I am fairly new to ANSYS CFX and am struggling with the simulation of a Ma = 1,7 covergent-divergent nozzle.

My area ratio is 1.337 which leads to an isentropic exit Mach number of 1,7. From my understanding the exit Mach number is indepent of the pressure ratio (as long as sonic condition is reached at the nozzle throat). However, my simulation obviously depends on the exit pressure: If I decrease the exit pressure, the Mach number increses (over 1.7). It looks like the nozzle flow is even over-expanded (see the shock waves in the picture).

I tried many boundary conditions (subsonic, supersonic, opening) but only the subsonic BC converges:

IN subsonic
total pressure = 2 bar
turbulence: medium
static temperature = 380 K

OUT subsonic
average static pressure: 0.3 bar

WALL free slip

Does anybody have an idea, what my mistake could be?

[Judith]

Here is the Mach number plot of the nozzle: The red color indicates the areas where the Mach number exceeds 1.7. Hope that helps understanding my problem.

Thank you!

[ghorrocks]

I do not understand your problem. Your results look believeable to me - you are close to your expected Mach 1.7 and superimposed on that you have some Mach wave reflections. This is all as expected.

[Judith]

Quote:

Originally Posted by ghorrocks

I do not understand your problem. Your results look believeable to me - you are close to your expected Mach 1.7 and superimposed on that you have some Mach wave reflections. This is all as expected.

That's true, but I don't understand where the Mach waves come from. The nozzle contour comes from the method of characteristics and the simulation is inviscid...

[ghorrocks]

You have a sharp transition from the expansion section to the straight duct. This will create a Mach wave - and that is what you see. This is not a viscous effect, it is a compressibility effect. So no surprises there.

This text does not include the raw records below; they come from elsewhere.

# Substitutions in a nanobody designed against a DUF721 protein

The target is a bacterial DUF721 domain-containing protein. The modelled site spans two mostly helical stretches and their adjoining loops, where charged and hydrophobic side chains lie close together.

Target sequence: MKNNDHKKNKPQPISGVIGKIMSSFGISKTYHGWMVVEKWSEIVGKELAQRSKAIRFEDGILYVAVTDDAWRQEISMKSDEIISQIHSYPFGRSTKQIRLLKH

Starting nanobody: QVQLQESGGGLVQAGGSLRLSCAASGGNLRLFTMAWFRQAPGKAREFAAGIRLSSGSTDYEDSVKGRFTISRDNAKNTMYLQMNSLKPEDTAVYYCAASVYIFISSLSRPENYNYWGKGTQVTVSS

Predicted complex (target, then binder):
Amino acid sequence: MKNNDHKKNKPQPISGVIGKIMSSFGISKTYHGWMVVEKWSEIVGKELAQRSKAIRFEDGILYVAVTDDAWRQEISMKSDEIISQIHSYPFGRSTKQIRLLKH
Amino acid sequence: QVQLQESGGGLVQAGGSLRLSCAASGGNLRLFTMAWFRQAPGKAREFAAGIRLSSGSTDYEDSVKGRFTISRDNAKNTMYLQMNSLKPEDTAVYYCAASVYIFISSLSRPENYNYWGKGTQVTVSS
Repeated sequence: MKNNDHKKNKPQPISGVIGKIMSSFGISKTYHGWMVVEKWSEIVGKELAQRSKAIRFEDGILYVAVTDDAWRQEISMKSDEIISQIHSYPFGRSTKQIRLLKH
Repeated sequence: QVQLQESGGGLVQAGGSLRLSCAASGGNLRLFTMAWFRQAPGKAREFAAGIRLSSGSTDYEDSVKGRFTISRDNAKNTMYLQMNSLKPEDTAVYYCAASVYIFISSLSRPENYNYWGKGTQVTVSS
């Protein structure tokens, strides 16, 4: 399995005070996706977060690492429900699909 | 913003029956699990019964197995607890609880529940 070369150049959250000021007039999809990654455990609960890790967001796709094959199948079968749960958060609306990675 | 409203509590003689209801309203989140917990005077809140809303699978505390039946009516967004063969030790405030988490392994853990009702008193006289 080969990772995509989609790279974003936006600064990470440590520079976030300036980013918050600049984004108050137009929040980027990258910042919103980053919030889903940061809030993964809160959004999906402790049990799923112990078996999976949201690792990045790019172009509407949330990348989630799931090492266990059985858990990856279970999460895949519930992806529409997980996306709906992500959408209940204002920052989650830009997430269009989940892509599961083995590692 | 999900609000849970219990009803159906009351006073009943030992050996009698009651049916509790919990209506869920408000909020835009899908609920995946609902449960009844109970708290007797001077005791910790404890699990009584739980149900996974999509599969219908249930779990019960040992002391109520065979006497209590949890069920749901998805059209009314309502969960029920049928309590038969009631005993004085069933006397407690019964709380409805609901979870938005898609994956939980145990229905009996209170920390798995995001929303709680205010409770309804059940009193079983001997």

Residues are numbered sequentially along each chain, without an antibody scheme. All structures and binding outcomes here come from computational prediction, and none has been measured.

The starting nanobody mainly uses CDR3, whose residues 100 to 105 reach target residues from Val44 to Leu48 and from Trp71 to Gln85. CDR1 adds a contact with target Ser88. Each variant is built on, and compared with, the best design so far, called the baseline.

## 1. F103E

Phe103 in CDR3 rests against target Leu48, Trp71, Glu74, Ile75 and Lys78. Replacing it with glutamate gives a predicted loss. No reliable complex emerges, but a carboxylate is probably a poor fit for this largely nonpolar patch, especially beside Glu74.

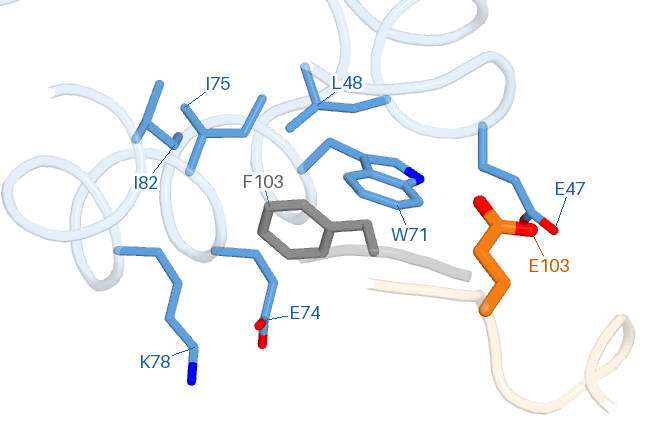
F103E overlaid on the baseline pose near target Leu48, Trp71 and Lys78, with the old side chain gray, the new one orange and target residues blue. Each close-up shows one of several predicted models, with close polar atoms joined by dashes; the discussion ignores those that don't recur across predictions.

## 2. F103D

I assume you are comparing the simulation to a 1D model or an analytical solution of supersonic flow. These approaches ignore flow details and assume there are no sharp transition.

[Judith]

Quote:

Originally Posted by ghorrocks

You have a sharp transition from the expansion section to the straight duct. This will create a Mach wave - and that is what you see. This is not a viscous effect, it is a compressibility effect. So no surprises there.

That was also my first thought, but my transition is smooth (see picture). I said I used the method of characteristics to calculate an ideal inviscid nozzle contour, as far as I know the flow should be parallel after the nozzle exit.

I discussed this topic with my colleague and he suggested that the disturbance comes from the grid. However, my grid is very fine (>500.000 nodes) and I cannot imagine that this would have just a big influence...

[singer1812]

You are below nozzle design pressure on your outlet. You should expect to see what that series of mach waves.

If you dont want to see those, increase your back pressure.

[ghorrocks]

If you think the Mach wave artefact is from your grid then simply changing the grid (significantly finer preferably, but coarser will probably work too) will show whether you are right. If the pattern changes then yes, it is a grid artefact.